Matter Gallery Residency
In September, I applied for a two-week residency at Matter Gallery, and by October I was standing inside that light-filled space.
The residency was part of Ecosophy 2025 — a gathering of artists exploring the entanglement of ecology, philosophy, and creative process.
During the residency, I created several new works that extended from my ongoing exploration of whakapapa and whenua as both material and methodology.
The central piece, Poutama o Ōruarahi, was woven from muka and layered with black sand (onepū rino) gathered from directly below our marae. The stepped poutama pattern — inspired by the tukutuku panels of Ōruarahi Marae — symbolises growth, learning, and ascent. Working on a larger scale, the process felt like a dialogue between fibre and tide, between the histories held in sand and the stories rising through the pattern.
Alongside this work, I produced four taonga pūoro — all made from Matakana Island clay that I had gathered, processed from rock, and wood-fired at home.
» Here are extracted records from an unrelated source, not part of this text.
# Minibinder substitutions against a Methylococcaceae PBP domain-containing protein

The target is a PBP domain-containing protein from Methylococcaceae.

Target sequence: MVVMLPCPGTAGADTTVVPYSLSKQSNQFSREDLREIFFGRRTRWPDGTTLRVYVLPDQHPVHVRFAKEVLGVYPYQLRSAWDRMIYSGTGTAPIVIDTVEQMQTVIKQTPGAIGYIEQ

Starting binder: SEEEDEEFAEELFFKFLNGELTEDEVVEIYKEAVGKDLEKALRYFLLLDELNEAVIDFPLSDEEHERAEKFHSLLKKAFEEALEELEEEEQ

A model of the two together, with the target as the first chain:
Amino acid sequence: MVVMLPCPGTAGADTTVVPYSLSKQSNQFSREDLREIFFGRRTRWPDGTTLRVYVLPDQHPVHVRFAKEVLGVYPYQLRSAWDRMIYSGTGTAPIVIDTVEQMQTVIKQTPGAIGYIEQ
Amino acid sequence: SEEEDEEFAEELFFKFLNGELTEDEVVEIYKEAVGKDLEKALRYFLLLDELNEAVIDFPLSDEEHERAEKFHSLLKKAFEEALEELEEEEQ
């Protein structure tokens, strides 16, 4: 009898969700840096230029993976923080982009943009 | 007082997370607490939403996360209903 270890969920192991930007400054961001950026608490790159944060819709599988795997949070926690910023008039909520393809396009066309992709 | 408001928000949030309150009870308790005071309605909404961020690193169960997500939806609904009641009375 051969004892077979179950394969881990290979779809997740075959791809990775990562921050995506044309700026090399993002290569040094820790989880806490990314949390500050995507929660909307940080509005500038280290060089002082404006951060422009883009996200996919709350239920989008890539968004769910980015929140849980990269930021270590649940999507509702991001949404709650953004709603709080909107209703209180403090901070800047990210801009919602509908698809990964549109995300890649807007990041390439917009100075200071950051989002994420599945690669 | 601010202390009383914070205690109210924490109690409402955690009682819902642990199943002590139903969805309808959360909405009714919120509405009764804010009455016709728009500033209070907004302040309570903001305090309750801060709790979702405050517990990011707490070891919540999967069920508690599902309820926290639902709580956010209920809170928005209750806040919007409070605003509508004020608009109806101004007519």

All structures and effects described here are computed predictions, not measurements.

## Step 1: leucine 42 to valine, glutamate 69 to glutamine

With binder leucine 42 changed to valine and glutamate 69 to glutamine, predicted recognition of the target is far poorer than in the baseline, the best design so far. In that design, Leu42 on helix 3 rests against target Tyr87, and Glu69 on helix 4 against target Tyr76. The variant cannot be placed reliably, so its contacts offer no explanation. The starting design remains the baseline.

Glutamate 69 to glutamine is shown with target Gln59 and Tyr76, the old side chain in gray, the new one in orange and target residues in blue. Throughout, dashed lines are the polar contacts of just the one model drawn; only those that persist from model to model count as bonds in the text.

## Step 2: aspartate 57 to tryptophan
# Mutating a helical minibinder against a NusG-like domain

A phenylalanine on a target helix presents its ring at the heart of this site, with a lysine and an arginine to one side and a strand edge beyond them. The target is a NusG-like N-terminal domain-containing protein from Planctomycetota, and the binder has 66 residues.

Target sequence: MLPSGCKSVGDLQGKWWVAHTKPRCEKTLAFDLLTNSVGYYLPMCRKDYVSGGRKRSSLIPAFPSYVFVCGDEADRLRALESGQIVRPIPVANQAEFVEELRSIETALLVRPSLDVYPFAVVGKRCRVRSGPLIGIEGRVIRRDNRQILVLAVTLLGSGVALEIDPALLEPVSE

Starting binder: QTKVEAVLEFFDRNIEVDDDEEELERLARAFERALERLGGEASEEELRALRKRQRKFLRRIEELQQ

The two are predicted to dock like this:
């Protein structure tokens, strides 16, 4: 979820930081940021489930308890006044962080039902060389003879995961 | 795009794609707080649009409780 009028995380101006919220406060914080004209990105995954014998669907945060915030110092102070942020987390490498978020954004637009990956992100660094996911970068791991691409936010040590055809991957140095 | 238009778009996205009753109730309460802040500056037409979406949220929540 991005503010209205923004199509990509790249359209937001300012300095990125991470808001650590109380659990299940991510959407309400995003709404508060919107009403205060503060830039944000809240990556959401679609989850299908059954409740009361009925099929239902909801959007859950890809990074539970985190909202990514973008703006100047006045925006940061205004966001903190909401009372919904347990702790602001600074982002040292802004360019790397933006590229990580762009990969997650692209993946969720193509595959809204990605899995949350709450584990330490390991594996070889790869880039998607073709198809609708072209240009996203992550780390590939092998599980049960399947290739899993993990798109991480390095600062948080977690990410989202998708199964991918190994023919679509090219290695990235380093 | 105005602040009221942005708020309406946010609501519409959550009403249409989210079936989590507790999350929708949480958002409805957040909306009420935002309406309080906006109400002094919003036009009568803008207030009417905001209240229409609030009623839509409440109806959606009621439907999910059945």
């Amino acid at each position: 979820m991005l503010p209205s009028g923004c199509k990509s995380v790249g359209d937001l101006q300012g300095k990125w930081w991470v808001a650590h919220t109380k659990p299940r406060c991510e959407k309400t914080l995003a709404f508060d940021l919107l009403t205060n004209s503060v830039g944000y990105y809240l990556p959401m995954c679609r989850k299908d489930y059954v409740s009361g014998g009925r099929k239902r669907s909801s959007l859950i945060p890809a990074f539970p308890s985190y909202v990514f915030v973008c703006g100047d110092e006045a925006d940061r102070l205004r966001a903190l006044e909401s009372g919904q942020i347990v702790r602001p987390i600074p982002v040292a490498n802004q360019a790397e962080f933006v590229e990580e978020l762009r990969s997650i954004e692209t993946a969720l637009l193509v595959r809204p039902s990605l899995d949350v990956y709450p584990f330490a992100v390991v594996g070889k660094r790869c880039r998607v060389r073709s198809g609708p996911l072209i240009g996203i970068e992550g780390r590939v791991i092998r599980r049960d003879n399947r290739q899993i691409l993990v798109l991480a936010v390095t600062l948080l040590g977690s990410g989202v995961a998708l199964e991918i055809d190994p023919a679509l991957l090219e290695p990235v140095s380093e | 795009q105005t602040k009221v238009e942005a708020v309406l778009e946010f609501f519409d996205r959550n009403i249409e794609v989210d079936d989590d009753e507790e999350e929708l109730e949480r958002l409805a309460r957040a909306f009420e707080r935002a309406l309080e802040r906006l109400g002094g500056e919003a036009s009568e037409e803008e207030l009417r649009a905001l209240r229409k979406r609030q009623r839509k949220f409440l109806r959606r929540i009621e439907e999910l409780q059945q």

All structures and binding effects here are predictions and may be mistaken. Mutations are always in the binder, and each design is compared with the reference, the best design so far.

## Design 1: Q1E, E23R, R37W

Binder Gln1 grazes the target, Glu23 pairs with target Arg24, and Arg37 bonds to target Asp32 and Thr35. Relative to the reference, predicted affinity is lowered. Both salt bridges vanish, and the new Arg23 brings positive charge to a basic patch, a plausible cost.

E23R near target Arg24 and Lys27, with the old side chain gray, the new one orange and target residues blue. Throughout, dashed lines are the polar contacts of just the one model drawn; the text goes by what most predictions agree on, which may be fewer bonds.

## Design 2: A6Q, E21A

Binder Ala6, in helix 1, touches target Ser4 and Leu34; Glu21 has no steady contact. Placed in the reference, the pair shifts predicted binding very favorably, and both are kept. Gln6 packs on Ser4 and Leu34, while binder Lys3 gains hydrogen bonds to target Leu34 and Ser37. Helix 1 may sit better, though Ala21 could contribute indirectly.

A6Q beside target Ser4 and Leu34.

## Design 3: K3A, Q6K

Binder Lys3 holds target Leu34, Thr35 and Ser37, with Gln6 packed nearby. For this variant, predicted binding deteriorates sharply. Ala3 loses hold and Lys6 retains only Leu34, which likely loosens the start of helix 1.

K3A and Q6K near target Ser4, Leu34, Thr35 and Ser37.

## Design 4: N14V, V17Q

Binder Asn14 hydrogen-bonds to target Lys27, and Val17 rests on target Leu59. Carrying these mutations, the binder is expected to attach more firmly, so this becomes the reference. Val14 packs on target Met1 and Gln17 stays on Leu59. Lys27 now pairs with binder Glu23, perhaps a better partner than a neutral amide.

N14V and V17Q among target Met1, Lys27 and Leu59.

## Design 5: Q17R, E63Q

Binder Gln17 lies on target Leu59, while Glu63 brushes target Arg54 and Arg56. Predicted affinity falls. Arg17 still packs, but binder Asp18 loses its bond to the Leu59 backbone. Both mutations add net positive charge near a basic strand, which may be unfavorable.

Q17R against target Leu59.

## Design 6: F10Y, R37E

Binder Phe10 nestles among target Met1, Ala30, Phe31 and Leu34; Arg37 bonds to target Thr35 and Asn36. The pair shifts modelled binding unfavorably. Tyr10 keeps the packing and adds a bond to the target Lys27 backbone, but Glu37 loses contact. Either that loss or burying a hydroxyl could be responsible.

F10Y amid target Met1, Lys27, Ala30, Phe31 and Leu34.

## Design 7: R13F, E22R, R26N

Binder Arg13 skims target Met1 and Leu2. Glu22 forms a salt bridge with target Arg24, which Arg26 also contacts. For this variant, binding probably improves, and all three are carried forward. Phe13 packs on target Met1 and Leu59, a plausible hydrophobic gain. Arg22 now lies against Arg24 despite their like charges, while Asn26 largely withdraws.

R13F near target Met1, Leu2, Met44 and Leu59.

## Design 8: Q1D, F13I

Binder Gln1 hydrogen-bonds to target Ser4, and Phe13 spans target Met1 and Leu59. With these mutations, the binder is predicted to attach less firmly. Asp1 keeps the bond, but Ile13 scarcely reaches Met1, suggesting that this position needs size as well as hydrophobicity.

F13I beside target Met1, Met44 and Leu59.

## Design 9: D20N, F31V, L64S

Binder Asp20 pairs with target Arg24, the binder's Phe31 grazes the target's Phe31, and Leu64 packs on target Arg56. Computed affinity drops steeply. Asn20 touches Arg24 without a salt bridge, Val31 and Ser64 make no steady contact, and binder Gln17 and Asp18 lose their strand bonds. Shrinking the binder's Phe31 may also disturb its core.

Each instrument seemed to carry a voice of its own, a resonance that belonged as much to the island as to the maker.
We Remember Pukehinahina
I also created a protest flag using whenua — a replica of the Pukehinahina battle flag, honouring Henare Taratoa and my tīpuna, Taiaho Hōri Ngātai.
This work is a mihi to our tīpuna who fought at the Battle of Pukehinahina — in particular my great-great-great-great-grandfather Taiaho Hōri Ngātai and his comrade Henare Taratoa, who wrote the Code of Conduct and placed the Star of Bethlehem on the battle flag as a reminder that the battle should be fought with dignity and compassion. Only our tīpuna upheld that code.
Henare Taratoa was also among the original tīpuna who contributed koha toward the purchase of the land in Matakana upon which Ōruarahi Marae now stands — a connection that binds our marae to this legacy of courage and integrity.
Each of these works — the stitched blankets, the clay instruments, the whenua flag — felt like threads in a single woven breath. None were made specifically for my MFA final installation, yet each one nourished it. The residency gave me space to move without pressure, to follow the materials wherever they led, and to listen again to the land that shapes my making.
Looking back, I realise how essential this time was. It reminded me that my practice is not only about outcomes, but about relationship — with whenua, with whakapapa, and with the unseen conversations between them.